Recorded data:
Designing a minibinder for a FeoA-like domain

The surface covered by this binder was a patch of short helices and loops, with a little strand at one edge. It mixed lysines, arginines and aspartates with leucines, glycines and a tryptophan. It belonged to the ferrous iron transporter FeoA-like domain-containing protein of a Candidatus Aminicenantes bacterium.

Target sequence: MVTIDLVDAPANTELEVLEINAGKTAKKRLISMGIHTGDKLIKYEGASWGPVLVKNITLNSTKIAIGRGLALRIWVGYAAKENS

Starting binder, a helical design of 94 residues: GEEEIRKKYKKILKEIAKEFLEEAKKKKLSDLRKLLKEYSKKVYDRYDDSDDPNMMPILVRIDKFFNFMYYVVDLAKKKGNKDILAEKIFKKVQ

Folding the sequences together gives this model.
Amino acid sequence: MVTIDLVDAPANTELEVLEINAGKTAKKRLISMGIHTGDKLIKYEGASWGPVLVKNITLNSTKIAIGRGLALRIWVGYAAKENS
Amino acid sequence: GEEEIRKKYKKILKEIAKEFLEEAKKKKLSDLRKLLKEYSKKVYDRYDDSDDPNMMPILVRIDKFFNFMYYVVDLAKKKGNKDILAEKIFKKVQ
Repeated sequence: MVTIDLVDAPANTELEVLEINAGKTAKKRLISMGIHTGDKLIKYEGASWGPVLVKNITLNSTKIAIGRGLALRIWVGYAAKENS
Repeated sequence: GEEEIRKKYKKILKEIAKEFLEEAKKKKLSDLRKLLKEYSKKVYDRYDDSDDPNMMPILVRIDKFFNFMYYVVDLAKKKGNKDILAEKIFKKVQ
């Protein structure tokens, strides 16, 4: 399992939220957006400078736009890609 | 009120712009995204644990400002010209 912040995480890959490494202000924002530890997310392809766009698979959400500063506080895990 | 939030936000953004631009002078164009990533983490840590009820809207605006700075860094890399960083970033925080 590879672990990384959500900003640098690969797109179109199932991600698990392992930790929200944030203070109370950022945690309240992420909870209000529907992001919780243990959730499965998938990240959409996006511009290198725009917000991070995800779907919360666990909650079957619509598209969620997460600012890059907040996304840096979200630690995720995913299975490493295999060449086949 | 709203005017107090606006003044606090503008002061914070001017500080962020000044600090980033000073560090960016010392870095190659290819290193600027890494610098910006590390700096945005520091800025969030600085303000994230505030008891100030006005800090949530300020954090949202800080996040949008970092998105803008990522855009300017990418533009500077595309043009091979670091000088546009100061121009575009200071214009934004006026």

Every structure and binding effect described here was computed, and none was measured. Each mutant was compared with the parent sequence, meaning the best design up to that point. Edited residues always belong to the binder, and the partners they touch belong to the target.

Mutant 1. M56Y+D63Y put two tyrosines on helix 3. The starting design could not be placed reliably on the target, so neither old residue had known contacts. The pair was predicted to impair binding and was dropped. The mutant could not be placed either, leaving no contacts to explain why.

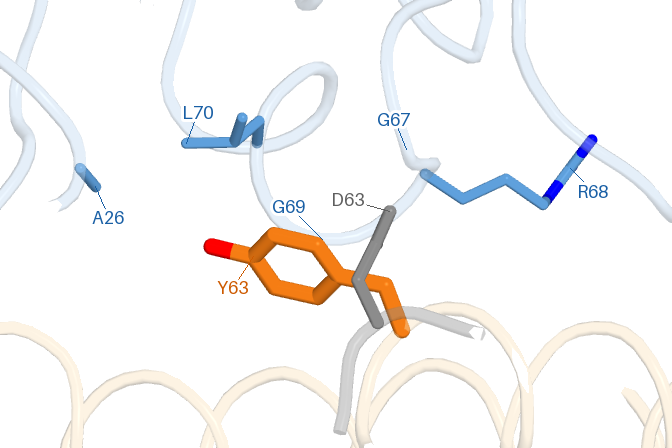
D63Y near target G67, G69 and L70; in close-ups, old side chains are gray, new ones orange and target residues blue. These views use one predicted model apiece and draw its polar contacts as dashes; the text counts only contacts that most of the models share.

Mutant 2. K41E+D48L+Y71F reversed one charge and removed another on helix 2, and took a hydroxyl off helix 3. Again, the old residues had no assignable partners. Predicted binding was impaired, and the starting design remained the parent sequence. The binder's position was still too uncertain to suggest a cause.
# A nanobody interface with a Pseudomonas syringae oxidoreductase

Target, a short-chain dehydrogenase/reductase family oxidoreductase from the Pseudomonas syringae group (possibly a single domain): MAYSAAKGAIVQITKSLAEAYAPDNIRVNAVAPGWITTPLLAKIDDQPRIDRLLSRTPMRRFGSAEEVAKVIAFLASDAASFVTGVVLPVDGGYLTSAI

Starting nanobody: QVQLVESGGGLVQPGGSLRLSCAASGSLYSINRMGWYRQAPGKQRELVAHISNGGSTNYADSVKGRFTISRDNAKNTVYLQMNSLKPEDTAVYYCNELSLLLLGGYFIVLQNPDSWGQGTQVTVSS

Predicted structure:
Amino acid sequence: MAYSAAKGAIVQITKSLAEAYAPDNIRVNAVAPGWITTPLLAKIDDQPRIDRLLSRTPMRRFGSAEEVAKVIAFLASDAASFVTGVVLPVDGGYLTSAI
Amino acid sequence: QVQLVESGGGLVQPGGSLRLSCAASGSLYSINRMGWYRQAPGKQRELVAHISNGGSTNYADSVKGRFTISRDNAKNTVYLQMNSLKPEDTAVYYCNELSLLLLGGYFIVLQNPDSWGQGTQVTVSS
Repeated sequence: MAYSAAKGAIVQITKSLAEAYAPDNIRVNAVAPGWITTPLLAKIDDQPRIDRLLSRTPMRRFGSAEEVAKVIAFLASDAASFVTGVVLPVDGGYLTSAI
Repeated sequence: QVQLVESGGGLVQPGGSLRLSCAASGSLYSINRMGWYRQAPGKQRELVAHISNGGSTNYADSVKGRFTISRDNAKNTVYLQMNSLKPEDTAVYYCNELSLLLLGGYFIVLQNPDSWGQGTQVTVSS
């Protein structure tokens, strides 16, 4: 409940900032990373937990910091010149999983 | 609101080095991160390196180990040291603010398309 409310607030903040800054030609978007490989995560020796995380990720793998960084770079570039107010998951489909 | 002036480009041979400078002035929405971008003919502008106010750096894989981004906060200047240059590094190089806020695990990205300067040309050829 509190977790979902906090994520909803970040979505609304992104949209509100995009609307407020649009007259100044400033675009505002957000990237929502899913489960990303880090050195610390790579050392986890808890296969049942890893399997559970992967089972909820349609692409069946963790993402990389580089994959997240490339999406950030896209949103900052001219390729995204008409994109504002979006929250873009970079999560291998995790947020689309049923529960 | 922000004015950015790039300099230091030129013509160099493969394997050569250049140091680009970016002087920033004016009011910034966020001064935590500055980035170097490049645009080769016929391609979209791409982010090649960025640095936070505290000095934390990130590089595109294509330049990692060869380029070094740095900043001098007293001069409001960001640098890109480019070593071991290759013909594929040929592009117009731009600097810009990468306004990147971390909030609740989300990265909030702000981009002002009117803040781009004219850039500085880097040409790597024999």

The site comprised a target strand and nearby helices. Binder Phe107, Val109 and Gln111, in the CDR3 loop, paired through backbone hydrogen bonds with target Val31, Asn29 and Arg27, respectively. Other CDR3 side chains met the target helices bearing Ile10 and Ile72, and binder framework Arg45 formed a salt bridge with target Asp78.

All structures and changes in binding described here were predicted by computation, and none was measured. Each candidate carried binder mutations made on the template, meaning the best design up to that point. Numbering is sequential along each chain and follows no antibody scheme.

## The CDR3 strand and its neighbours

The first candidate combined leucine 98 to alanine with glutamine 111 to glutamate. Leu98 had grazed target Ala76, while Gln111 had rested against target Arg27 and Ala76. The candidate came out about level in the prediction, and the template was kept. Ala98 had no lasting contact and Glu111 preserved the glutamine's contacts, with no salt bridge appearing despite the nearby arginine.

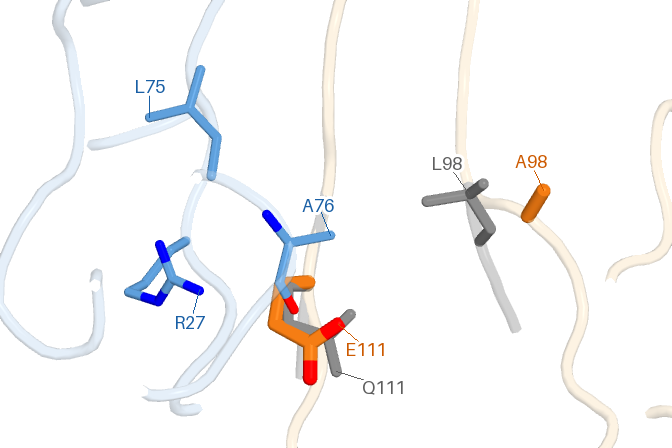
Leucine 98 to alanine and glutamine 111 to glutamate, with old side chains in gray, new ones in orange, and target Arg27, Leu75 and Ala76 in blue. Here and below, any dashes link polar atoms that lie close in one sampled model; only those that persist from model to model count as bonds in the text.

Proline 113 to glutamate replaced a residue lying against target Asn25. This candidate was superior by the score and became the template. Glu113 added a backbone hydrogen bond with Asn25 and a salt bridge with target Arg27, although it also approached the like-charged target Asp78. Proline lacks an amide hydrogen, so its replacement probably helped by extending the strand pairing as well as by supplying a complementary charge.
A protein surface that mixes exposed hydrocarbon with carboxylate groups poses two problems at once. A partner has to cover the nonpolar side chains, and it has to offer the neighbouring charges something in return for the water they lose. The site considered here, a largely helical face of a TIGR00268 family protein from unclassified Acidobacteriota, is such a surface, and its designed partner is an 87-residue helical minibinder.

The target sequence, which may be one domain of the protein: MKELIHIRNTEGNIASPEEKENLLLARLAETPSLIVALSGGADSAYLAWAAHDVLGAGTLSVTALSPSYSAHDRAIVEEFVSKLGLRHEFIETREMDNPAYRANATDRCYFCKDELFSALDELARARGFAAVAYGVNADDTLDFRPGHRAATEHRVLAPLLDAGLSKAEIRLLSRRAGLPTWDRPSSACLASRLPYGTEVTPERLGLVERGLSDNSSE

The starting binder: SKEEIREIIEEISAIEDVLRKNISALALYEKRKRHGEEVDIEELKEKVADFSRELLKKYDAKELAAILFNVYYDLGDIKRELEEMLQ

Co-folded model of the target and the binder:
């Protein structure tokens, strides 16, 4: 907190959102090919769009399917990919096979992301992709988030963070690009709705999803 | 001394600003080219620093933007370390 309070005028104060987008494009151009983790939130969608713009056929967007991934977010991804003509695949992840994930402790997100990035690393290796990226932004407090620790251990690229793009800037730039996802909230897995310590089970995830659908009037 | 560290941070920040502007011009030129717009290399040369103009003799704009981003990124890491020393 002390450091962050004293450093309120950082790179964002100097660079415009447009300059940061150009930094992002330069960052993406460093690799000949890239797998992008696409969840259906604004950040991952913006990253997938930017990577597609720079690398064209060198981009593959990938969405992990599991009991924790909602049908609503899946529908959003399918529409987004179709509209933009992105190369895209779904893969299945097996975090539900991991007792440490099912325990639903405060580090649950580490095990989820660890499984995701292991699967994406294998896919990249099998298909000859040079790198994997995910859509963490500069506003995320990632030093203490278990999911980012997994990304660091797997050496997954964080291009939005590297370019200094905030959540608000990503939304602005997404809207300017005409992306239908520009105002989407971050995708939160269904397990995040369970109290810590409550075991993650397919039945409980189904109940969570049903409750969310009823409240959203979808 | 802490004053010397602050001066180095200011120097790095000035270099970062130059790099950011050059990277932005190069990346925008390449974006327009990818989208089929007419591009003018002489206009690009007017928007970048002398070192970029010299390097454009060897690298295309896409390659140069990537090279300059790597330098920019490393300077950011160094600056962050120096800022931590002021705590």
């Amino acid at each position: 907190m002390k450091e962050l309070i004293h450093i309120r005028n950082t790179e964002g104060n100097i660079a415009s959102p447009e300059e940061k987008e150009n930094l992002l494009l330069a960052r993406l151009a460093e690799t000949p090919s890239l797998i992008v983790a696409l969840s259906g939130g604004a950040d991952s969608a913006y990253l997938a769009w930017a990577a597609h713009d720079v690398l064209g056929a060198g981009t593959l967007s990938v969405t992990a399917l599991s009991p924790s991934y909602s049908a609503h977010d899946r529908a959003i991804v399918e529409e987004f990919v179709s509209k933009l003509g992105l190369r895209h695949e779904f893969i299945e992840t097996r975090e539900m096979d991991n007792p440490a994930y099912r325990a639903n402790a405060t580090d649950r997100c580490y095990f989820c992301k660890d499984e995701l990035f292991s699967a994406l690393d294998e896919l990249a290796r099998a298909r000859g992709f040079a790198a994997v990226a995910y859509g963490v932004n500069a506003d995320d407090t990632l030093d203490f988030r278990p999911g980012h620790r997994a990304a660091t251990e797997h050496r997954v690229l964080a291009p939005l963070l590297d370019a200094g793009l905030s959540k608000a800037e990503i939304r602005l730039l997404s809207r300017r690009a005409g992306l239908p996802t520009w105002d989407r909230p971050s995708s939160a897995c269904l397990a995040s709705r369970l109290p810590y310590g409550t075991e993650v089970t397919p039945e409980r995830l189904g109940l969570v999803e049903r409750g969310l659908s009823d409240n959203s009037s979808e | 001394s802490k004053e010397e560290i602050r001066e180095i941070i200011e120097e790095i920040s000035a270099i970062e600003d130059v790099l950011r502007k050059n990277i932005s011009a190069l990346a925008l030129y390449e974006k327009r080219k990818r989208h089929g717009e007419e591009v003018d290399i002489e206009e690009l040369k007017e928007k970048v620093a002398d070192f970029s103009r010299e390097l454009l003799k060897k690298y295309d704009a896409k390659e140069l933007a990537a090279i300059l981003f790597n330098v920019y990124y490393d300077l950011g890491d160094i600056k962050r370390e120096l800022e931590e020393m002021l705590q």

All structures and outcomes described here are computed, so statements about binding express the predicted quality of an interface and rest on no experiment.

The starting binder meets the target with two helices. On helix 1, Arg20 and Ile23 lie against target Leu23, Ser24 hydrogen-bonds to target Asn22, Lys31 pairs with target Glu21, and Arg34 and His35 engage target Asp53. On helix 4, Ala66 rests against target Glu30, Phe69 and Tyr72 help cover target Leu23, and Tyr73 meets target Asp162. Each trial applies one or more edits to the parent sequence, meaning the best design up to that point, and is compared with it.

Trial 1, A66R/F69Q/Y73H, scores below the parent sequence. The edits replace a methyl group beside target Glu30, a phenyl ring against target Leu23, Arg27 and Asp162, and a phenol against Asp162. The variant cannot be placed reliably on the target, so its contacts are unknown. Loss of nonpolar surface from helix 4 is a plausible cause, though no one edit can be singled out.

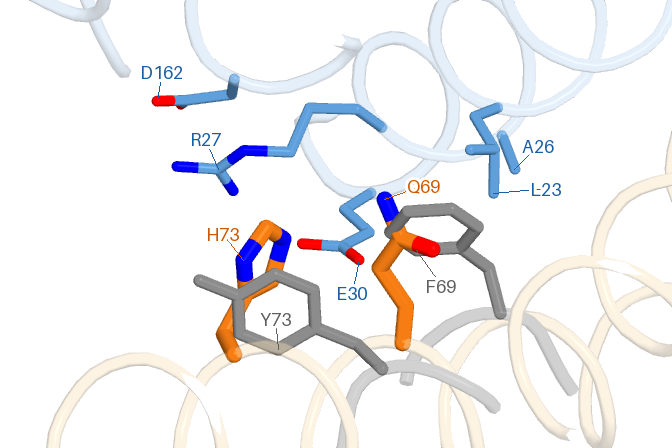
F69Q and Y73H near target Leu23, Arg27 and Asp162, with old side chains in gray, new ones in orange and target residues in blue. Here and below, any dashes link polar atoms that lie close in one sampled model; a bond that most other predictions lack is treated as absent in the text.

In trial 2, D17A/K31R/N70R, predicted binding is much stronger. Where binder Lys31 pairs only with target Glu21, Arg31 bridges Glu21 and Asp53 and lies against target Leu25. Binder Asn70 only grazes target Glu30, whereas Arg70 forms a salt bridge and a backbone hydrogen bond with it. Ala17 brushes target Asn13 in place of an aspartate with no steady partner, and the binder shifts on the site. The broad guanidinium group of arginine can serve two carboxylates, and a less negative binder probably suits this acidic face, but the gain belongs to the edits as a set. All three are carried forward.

What to produce: When a line among the entries above contains "interface", copy it.

Result of this exercise:
# A nanobody interface with a Pseudomonas syringae oxidoreductase
All structures and outcomes described here are computed, so statements about binding express the predicted quality of an interface and rest on no experiment.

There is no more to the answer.